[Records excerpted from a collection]
####

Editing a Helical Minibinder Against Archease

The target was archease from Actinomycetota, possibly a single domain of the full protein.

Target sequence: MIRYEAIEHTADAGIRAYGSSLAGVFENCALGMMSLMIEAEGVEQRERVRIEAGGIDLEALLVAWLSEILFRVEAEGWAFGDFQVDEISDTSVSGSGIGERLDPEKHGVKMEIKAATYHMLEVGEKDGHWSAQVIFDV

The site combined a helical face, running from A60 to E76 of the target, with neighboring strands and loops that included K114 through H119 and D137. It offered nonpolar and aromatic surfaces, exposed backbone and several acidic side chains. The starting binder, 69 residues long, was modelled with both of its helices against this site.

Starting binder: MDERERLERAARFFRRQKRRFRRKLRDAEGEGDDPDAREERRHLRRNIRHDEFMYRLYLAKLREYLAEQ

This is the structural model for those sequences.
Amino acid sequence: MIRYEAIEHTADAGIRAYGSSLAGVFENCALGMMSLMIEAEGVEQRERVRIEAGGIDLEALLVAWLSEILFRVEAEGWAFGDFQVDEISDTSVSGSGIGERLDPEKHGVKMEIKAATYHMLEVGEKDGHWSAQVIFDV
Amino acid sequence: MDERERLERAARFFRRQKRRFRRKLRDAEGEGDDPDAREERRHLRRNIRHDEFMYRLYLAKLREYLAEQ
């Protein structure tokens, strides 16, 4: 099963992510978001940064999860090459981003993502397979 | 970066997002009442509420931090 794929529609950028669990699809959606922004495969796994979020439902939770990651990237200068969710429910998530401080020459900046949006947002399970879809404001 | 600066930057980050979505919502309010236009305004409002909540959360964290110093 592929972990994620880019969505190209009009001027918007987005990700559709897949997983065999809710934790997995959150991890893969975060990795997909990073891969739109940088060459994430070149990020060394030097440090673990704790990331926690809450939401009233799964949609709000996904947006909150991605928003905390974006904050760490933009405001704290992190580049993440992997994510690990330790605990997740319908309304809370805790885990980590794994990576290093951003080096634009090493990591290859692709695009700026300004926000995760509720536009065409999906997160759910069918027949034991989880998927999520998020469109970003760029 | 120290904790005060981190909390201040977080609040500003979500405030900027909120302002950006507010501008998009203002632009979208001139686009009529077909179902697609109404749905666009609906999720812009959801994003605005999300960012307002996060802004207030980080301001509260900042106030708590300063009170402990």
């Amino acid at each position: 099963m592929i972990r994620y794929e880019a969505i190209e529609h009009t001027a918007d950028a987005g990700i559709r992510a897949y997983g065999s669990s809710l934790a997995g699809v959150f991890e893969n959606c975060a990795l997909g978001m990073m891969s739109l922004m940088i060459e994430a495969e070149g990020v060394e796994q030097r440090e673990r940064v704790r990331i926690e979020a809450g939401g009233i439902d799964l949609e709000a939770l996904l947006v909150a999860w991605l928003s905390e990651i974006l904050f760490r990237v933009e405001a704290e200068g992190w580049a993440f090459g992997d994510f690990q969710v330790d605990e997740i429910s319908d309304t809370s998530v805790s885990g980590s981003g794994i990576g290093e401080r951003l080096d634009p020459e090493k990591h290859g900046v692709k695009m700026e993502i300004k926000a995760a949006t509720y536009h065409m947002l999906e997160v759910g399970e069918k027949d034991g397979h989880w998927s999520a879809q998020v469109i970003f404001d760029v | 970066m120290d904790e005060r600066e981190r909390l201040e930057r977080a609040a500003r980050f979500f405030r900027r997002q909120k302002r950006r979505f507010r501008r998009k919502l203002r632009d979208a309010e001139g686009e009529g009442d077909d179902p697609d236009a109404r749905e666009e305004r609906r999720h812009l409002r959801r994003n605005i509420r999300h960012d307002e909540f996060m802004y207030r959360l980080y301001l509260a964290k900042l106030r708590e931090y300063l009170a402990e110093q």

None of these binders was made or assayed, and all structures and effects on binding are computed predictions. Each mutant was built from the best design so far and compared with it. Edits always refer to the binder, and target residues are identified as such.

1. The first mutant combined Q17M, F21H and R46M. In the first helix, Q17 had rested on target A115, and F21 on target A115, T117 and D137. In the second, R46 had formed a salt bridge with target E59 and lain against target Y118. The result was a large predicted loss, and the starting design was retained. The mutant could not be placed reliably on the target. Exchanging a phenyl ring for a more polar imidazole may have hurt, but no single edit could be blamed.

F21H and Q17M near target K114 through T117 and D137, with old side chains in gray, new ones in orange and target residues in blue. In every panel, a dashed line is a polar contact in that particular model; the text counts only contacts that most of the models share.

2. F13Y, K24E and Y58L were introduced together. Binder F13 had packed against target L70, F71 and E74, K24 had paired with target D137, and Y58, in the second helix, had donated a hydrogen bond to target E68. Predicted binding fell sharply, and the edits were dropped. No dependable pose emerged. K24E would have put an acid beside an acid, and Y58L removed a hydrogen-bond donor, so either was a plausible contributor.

####

▶ _ABOUT THIS EXERCISE_:
Start at the first line of the entries and stop at the line with "The target was". Retype each of those lines exactly, both ends included.

▶ _OUTPUT FOR THIS EXERCISE_:
Editing a Helical Minibinder Against Archease

The target was archease from Actinomycetota, possibly a single domain of the full protein.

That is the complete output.